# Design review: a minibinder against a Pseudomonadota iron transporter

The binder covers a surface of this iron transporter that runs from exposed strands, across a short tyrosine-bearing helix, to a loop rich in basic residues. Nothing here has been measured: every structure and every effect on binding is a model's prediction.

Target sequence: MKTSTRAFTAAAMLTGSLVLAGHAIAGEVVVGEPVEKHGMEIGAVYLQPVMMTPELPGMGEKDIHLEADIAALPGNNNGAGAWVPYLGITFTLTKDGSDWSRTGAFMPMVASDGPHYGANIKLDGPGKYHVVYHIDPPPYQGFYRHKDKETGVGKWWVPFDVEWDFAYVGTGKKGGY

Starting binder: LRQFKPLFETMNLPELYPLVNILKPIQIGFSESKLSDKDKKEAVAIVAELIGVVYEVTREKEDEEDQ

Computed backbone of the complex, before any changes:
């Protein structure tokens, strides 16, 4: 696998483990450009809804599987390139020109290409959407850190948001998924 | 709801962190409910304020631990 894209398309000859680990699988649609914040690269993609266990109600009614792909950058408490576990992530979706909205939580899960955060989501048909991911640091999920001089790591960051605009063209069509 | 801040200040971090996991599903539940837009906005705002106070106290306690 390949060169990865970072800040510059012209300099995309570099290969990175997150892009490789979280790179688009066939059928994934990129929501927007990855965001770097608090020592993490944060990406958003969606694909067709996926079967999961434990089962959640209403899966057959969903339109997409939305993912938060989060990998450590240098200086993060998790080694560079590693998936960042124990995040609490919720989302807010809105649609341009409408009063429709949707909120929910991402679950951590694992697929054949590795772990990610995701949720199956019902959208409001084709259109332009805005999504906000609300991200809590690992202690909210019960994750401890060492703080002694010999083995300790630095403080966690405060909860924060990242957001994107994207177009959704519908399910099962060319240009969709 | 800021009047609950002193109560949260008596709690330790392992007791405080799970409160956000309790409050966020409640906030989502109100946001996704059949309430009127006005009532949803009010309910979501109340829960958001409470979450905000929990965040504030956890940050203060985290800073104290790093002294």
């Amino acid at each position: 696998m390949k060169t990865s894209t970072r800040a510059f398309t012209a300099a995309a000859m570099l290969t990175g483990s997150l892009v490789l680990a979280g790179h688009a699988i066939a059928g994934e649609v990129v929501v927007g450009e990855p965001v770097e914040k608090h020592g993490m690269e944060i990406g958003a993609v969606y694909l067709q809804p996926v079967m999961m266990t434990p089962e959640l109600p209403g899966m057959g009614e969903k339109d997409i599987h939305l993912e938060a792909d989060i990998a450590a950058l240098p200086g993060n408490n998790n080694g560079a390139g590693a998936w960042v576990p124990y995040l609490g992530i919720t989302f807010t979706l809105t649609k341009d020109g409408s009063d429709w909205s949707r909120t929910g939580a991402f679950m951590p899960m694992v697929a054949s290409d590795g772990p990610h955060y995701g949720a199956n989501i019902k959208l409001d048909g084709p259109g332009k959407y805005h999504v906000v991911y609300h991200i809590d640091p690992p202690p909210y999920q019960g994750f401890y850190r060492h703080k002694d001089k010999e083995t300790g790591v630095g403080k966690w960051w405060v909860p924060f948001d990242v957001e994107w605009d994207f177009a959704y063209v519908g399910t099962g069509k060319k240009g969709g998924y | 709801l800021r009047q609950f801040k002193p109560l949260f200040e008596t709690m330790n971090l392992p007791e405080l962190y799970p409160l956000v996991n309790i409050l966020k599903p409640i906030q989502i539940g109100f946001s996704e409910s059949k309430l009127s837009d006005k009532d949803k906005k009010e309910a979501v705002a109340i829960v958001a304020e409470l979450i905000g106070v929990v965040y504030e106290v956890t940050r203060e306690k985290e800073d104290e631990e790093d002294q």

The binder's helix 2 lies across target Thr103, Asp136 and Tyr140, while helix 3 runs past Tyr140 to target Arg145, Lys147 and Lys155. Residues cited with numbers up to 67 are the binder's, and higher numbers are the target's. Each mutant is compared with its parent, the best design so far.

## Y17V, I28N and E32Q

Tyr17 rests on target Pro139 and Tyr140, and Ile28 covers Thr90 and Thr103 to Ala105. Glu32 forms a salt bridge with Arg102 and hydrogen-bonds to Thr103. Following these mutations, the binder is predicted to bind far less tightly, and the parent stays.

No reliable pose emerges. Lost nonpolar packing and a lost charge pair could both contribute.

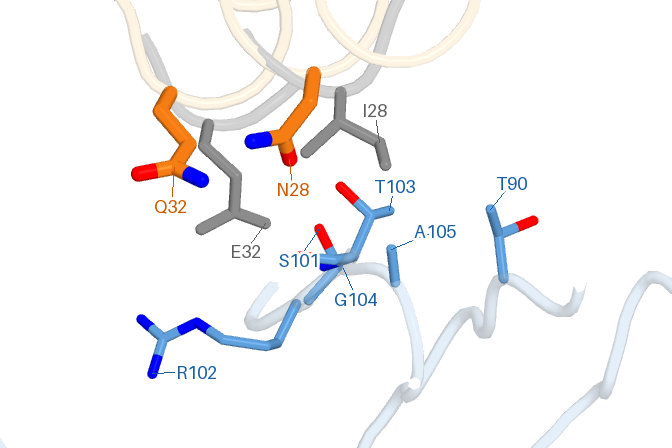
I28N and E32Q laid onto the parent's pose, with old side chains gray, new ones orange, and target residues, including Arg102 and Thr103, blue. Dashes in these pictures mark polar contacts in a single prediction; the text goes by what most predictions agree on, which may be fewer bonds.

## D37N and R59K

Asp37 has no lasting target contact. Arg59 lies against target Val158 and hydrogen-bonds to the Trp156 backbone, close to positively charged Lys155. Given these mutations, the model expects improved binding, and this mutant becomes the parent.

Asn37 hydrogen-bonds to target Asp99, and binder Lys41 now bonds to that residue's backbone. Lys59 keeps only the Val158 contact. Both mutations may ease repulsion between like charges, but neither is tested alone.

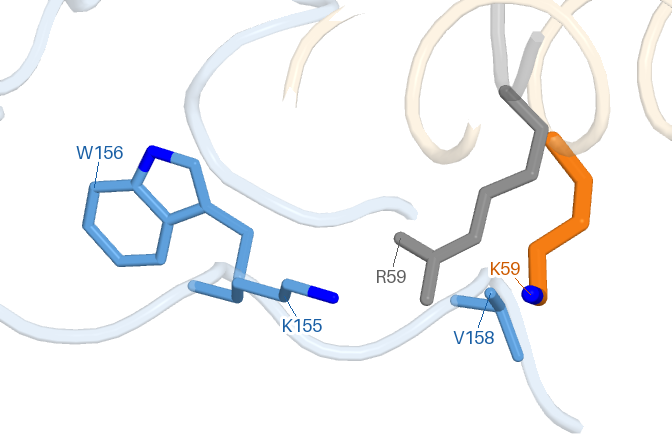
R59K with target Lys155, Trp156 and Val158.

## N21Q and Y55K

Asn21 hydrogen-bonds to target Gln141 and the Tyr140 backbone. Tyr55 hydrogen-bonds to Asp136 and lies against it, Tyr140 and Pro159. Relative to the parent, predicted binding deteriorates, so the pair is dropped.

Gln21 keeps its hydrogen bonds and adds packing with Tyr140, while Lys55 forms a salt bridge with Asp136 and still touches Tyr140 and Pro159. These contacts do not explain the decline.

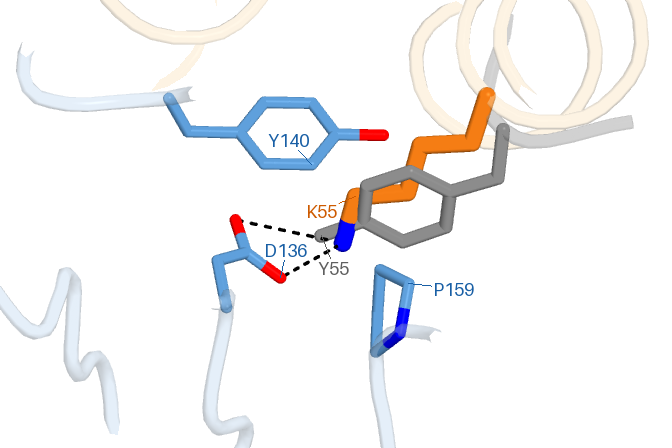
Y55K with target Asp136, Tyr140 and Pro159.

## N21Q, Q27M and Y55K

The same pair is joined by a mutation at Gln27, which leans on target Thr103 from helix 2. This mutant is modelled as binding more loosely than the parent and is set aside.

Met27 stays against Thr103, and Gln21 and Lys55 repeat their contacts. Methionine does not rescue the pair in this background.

*-*-*

* [Work instruction]
Beginning with the line that contains "Gln21 keeps its", reproduce every line through the end of the records above exactly, leaving pictures out.

* [Answer area]
Gln21 keeps its hydrogen bonds and adds packing with Tyr140, while Lys55 forms a salt bridge with Asp136 and still touches Tyr140 and Pro159. These contacts do not explain the decline.

Y55K with target Asp136, Tyr140 and Pro159.

## N21Q, Q27M and Y55K

The same pair is joined by a mutation at Gln27, which leans on target Thr103 from helix 2. This mutant is modelled as binding more loosely than the parent and is set aside.

Met27 stays against Thr103, and Gln21 and Lys55 repeat their contacts. Methionine does not rescue the pair in this background.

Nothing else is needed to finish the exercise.